Out-Law News 2 min. read
28 Feb 2008, 2:24 pm
Discount-Licensing.com has been in business since 2005 and buys used licences, often from company liquidations, and re-sells them to other companies.
In September of last year, though, Microsoft changed the terms of licences in its small and medium sized company licensing scheme, the Open scheme, and its large organisation scheme, called Select.
The Open licences now say that "the resale of Licenses is expressly prohibited", while the Select scheme orders that customers do not engage in " transferring licences for resale to unaffiliated 3rd parties”.
Noel Unwin of Discount Licensing says that his firm is still able to facilitate re-sale while staying within Microsoft's licensing terms.
Unwin said that the new Open licence terms now prohibit the resale of licences, but do not stop Discount Licensing from acting as a broker between a selling and a buying company.

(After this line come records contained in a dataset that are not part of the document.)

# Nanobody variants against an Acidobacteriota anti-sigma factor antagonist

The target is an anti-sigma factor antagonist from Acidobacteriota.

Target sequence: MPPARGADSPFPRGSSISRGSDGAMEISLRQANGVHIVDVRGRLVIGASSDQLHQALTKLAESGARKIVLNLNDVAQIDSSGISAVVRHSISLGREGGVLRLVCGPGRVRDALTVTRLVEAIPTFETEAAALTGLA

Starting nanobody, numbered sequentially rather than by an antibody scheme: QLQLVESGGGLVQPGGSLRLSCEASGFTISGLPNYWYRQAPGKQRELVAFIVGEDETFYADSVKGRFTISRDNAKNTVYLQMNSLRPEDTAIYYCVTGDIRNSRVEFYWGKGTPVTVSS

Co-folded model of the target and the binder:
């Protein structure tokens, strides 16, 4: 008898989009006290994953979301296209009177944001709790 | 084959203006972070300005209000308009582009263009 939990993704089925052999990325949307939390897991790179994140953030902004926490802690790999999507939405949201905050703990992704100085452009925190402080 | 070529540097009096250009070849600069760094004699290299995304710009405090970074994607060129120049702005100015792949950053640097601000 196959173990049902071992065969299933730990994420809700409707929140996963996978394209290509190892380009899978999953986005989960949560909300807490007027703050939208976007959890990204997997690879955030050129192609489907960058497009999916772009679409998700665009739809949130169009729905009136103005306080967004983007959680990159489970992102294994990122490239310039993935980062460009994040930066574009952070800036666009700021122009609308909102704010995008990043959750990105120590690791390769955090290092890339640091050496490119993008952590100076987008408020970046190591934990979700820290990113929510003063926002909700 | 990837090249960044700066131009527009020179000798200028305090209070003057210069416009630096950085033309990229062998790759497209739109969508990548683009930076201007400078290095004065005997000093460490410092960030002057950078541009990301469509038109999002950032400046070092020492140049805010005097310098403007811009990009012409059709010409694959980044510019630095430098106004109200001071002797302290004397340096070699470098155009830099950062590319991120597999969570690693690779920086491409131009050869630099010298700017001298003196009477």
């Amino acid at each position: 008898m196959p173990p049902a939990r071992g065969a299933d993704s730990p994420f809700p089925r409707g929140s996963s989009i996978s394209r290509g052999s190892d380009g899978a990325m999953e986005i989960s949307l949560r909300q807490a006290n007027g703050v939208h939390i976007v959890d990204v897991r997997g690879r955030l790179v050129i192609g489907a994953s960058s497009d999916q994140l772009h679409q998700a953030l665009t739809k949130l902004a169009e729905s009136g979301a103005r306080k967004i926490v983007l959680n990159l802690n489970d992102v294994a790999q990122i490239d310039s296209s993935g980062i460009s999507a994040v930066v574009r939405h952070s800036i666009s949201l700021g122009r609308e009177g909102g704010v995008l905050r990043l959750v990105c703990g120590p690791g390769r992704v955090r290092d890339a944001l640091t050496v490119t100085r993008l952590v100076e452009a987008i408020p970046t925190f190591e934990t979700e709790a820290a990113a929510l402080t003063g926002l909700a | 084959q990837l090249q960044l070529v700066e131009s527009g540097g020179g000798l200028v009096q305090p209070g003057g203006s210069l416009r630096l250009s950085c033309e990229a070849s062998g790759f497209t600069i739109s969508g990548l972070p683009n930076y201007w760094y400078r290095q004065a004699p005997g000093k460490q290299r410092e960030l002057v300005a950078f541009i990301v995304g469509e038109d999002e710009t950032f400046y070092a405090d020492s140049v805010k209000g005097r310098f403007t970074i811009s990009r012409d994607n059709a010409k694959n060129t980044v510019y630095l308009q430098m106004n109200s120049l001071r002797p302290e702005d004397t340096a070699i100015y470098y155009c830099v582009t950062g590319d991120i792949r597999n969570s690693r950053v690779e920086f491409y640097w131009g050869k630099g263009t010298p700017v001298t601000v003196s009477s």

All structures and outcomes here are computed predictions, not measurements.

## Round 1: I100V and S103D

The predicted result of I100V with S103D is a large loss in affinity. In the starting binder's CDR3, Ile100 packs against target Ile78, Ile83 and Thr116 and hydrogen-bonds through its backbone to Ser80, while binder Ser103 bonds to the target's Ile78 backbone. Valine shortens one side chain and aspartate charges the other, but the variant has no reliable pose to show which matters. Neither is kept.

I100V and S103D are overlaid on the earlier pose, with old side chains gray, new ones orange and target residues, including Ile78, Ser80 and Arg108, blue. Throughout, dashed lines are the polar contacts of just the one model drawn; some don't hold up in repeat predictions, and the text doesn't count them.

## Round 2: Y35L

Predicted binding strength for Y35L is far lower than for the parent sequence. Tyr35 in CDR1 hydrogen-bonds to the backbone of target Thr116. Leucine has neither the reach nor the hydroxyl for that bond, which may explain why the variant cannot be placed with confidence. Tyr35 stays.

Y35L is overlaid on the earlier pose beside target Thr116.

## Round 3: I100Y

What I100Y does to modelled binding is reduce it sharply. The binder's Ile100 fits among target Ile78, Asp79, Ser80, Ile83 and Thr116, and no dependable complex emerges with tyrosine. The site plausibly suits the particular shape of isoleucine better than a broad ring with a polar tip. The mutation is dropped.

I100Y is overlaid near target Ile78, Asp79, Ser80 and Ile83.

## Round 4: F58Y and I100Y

"Though it restricts the way you can buy and transfer pre-owned licence agreements it doesn't prohibit the re-sale of Open licence agreements," said Unwin.
"The terminology in the notice of transfer and the licence agreement said you're not allowed to resell the licences on to a third party for resale," said Unwin. "In other words, we couldn't buy the licences from an insolvency practitioner and then sell them on. However it is perfectly legal to organise the transfer and sale of an Open licence agreement from an insolvent company directly to a private sector company and take a commission just like any broker would."[7.36]
For Select licences, which are designed for very large organisations of hundreds or thousands of users, Discount Licensing has devised a process by which a shelf company is sold from the licence holder to the organisation that wants to buy the licences. He says this creates a situation in which licences can be transferred without breaking the terms of the licences.
"You can transfer the licences, or reassign a certain number of licences, within the Select agreement just in connection with the divestiture of the affiliate," said Unwin. "So what we do is create the affiliate or shelf company for the supplier, we create the sale using our sales contract, sell the shelf company and then we can effect the transfer of the Select licences directly from the supplier to the end customer."
OUT-LAW.COM sought a response from Microsoft about whether it thinks that the processes are compliant with its licences but the company did not respond. OUT-LAW.COM has seen an email from Microsoft's legal department to Discount Licensing, though, which neither accepts nor rejects the processes.
The changes to Microsoft's licences cannot affect software sold before October 2007, since the terms and conditions cannot be backdated, meaning that Discount Licensing's previous arrangements for the transfer of older software still stand, said Unwin.